Manual Lymphatic Drainage
What is Manual Lymphatic Drainage(MLD)?
Manual Lymphatic Drainage (MLD) is a very light superficial technique that works to stimulate the flow of the lymphatic system and promote lymphatic fluid to be drained out of a limb into an area that drains normally.
What can Manual Lymphatic Drainage (MLD)Treat?
Manual lymph drainage(MLD) can be successfully applied, particularly with the following diagnoses:
▪Lymphedema (primary and secondary forms)
▪Lipedema (and combined forms such as lipo-lymphedema) and benign symmetrical lipomatosis (Madelung's syndrome)
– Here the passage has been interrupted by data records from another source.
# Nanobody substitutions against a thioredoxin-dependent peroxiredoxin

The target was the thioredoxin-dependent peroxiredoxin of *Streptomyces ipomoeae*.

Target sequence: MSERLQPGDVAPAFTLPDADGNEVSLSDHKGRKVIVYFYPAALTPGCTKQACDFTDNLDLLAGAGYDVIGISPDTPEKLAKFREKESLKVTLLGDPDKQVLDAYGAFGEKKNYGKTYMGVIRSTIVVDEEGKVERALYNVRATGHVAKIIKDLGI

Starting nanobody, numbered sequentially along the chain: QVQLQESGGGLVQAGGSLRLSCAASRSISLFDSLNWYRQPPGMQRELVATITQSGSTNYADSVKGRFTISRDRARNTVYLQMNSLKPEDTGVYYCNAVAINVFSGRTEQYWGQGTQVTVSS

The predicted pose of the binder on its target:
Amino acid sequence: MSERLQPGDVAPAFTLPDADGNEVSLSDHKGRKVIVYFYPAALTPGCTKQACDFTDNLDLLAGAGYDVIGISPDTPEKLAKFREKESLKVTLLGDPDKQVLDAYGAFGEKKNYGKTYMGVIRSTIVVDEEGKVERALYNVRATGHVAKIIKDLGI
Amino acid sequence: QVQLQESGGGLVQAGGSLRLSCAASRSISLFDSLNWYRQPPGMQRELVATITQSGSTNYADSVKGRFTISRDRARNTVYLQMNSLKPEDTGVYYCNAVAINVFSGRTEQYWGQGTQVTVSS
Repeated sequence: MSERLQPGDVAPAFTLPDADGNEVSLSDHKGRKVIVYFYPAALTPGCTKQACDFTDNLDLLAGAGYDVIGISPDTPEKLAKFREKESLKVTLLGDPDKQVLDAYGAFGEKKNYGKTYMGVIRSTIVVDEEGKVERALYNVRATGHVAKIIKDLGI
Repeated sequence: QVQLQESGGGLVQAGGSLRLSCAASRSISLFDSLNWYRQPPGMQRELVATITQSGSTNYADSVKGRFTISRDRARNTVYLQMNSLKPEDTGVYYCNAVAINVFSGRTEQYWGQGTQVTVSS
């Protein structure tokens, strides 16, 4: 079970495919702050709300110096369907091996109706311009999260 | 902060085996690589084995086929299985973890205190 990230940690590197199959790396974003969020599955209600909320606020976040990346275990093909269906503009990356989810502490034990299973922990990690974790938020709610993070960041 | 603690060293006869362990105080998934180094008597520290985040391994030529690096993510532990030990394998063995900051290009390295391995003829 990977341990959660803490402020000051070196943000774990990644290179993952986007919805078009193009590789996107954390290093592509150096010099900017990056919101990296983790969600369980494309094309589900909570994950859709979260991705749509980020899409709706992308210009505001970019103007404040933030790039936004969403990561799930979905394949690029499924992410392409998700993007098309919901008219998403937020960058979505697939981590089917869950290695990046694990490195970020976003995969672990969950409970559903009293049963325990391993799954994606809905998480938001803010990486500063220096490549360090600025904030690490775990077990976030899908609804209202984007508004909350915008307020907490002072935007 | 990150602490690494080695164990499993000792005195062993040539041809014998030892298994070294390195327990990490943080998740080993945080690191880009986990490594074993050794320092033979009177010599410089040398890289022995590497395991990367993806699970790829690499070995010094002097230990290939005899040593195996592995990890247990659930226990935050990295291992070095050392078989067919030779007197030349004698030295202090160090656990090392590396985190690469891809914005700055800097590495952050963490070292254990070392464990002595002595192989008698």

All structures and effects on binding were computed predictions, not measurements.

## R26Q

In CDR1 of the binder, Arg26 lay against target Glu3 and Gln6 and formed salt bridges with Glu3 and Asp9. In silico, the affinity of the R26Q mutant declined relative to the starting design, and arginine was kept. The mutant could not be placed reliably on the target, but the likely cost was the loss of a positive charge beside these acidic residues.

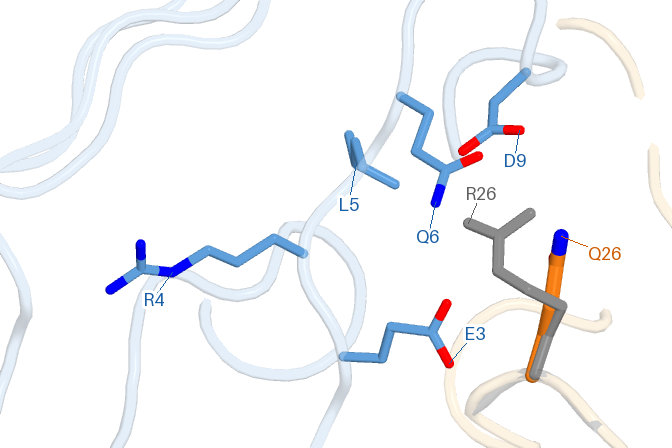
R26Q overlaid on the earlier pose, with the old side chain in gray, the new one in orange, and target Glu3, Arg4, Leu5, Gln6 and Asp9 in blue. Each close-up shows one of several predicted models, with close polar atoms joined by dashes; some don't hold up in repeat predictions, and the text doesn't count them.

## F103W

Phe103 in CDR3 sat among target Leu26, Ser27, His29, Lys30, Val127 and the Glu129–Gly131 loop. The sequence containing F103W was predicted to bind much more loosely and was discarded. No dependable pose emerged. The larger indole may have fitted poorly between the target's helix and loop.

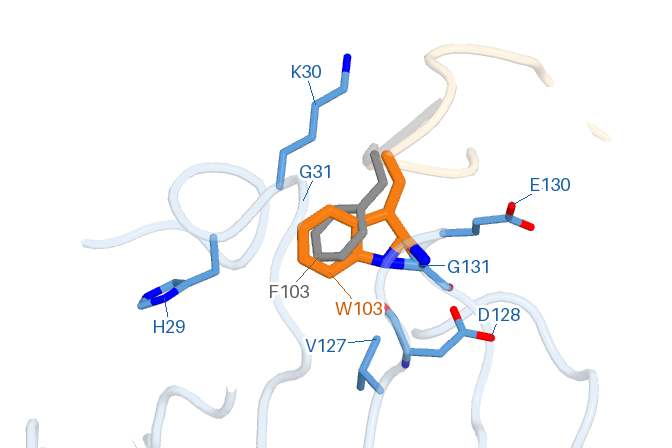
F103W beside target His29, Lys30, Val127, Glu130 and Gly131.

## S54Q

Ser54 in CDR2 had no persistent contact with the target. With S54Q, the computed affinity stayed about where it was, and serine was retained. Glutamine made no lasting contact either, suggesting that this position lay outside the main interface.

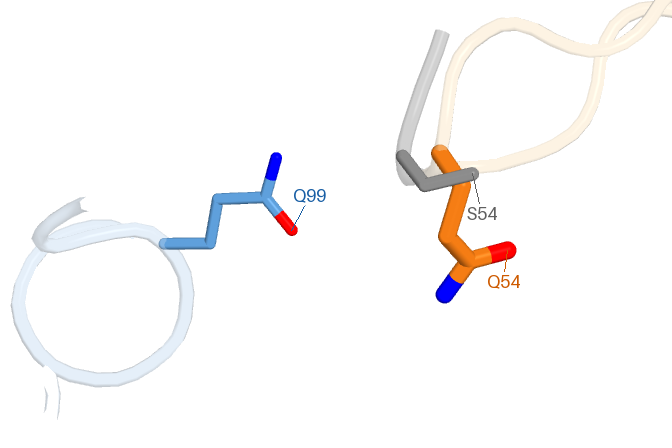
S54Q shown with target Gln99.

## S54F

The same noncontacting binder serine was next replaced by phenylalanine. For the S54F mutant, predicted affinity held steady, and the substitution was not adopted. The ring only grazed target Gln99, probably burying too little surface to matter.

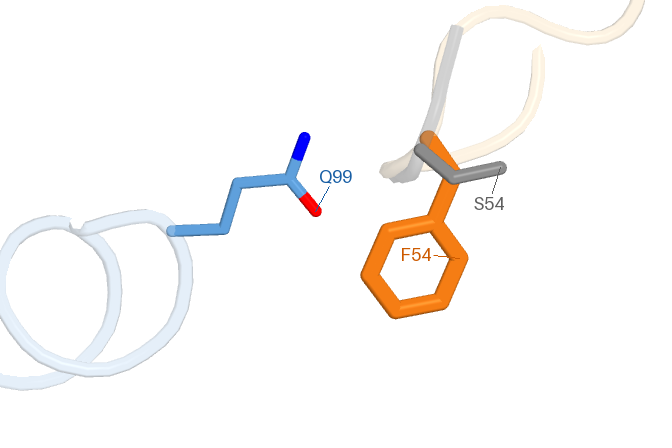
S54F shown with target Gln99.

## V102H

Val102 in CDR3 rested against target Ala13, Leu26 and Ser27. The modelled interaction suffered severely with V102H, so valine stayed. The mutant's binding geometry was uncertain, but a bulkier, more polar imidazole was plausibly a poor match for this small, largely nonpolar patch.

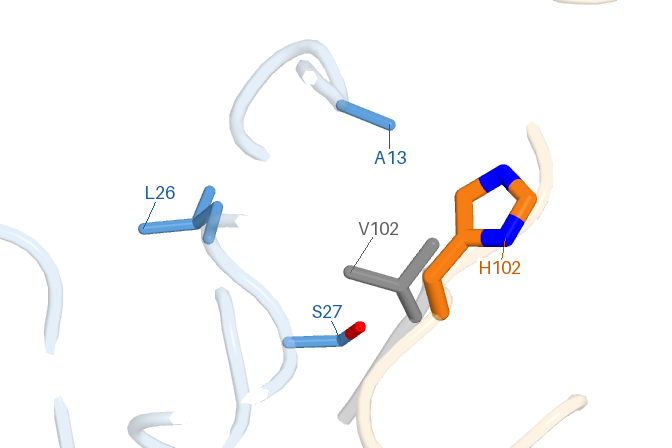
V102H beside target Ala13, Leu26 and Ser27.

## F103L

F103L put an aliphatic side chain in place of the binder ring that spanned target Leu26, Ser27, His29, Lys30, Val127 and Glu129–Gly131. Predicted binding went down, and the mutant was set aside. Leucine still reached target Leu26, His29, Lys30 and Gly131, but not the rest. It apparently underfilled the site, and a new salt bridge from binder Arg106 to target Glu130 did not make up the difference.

▪Posttraumatic and postoperative edema
MLD also can be used in the following situations:
▪swelling(ankle or knee etc)
Why do you need Manual Lymphatic Drainage (MLD)?
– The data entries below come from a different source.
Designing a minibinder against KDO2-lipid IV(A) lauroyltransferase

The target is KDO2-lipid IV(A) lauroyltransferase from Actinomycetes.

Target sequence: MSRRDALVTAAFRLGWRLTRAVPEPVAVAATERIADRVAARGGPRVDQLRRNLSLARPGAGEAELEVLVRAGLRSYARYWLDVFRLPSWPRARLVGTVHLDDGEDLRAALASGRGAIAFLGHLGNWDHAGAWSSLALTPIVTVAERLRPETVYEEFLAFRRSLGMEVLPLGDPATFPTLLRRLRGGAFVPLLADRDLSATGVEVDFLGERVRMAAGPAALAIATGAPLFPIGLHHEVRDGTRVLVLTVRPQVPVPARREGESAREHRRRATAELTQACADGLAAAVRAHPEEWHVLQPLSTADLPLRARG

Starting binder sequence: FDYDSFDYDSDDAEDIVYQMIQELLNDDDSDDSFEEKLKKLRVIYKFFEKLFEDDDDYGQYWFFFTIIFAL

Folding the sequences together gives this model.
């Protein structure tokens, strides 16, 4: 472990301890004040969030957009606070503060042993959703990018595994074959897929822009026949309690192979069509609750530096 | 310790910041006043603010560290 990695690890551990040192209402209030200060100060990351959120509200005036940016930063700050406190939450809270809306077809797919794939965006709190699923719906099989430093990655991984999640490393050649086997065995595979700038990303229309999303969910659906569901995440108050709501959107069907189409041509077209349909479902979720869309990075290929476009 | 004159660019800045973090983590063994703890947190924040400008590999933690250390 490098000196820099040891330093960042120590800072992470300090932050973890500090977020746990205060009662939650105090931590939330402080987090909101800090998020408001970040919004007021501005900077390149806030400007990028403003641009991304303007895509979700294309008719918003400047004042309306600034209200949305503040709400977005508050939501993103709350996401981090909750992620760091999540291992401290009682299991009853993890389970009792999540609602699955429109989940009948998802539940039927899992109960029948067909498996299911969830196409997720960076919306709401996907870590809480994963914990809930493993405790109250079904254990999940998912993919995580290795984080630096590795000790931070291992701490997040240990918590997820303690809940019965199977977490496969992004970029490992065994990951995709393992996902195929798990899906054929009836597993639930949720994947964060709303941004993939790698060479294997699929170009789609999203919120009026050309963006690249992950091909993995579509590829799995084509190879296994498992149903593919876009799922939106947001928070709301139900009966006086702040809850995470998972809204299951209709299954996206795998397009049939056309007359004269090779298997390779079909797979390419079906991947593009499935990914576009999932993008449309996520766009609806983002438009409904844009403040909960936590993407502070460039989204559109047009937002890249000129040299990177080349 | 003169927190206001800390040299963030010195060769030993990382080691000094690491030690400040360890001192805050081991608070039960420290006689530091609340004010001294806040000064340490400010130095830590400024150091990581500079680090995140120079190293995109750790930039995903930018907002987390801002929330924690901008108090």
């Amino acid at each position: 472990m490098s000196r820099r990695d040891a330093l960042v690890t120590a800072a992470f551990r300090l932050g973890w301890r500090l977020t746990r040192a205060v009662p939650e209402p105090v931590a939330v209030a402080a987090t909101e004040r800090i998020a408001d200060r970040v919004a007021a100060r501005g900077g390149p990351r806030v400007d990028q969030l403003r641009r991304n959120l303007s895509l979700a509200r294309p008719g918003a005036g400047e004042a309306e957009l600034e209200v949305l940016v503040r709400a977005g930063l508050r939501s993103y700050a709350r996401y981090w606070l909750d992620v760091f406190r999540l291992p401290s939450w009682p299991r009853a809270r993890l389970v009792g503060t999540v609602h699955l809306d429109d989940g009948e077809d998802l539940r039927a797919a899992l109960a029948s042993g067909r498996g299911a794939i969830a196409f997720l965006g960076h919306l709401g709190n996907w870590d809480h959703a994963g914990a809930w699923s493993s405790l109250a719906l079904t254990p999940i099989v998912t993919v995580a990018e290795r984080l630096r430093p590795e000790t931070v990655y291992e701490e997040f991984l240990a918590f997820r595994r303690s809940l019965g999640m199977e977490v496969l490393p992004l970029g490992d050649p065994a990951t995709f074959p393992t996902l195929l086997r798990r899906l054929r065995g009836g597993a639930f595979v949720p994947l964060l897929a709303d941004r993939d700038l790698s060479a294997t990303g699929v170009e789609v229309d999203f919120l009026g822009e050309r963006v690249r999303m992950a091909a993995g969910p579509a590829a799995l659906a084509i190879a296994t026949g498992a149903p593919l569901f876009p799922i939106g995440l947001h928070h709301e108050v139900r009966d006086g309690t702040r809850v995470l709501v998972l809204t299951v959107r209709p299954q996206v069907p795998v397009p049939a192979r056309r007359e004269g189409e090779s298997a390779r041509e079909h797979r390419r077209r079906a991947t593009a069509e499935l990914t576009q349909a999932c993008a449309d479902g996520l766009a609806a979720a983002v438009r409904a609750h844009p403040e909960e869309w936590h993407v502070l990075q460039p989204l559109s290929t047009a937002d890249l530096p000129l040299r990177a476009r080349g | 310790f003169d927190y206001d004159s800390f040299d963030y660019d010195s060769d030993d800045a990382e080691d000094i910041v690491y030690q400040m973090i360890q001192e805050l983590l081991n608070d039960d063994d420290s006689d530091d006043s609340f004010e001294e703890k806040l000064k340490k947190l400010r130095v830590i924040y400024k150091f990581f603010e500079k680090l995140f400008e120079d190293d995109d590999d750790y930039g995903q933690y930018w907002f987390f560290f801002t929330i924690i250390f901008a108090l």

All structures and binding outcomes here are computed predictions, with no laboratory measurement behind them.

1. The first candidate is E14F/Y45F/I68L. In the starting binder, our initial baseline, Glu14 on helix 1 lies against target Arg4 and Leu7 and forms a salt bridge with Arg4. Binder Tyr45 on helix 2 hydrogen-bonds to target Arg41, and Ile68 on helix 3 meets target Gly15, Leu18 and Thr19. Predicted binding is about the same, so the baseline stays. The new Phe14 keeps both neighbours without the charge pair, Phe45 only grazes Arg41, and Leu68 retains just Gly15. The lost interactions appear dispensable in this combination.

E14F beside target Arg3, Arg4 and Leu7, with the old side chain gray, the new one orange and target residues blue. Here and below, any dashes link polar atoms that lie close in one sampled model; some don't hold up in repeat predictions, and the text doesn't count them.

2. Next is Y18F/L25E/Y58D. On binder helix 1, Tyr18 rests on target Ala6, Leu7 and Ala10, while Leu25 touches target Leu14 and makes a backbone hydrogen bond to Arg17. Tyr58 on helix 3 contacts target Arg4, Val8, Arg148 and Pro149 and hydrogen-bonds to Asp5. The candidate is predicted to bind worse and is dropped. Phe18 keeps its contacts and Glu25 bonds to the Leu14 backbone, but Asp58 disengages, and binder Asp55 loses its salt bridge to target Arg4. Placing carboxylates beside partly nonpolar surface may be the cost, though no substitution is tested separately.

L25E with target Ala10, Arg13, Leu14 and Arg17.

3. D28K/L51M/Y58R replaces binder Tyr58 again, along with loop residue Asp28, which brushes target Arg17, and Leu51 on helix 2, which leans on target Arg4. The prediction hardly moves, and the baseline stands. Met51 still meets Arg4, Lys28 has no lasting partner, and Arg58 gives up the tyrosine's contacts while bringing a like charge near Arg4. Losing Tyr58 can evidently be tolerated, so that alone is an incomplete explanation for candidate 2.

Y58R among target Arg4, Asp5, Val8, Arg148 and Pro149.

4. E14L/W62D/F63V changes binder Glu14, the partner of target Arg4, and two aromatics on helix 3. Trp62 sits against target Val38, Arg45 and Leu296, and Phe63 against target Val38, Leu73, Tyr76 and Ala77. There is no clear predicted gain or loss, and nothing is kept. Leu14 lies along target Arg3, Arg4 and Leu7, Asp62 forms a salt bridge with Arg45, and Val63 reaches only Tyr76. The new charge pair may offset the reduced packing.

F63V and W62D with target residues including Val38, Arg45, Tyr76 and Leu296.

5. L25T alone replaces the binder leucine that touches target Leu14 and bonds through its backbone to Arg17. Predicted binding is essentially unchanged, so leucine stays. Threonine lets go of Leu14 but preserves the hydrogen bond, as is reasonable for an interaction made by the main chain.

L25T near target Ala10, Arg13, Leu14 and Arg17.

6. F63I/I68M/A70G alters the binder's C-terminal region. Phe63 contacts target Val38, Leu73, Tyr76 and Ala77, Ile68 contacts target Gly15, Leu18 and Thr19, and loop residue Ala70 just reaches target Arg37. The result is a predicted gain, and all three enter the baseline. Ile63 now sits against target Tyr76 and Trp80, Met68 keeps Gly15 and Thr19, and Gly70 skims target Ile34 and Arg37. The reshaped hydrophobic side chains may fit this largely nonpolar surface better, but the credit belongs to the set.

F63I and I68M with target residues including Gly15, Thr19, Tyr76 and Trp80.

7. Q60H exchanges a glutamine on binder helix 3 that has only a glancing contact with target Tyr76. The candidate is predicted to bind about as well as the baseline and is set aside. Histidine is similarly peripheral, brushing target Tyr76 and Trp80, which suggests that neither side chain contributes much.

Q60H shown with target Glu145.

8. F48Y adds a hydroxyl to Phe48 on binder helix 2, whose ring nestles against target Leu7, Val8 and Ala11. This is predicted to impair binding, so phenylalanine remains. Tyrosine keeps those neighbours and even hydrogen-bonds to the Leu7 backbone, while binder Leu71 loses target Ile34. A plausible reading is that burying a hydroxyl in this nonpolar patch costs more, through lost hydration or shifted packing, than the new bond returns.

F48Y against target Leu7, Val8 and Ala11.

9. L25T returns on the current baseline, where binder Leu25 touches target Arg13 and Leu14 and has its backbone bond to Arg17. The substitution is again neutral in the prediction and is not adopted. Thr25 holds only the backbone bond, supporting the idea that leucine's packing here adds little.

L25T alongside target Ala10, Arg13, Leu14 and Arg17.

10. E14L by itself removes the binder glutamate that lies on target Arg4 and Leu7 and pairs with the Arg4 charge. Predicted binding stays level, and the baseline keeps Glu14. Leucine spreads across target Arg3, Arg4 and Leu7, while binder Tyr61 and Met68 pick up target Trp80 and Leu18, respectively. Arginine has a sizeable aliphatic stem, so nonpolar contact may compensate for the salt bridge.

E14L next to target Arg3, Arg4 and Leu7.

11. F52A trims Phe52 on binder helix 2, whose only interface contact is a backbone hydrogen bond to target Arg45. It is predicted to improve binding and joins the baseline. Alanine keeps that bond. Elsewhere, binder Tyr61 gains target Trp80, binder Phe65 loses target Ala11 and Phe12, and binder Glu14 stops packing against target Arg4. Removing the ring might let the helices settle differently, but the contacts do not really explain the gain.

The lymph system is part of your body's immune system and helps fight infection. Lymph itself is a clear, slightly yellow fluid. It transports nutrients and oxygen to cells, collecting toxins on the way and flushing them out through the lymph nodes. You have around twice as many lymph vessels as blood vessels in your body. However, unlike blood, which is pumped around by your heart, the lymph system has no pump. The pressure from your blood vessels and movement from your muscles push the lymphatic fluid around. As the lymph does not function very well for some reason, your body gets the fluid stuck somewhere(normally happens in the ankle, knee, elbow, etc), which forms the fluid retention, as a result, you have swelling in your body. This is mainly the situation you need to undergo an MLD session to get the problem sorted.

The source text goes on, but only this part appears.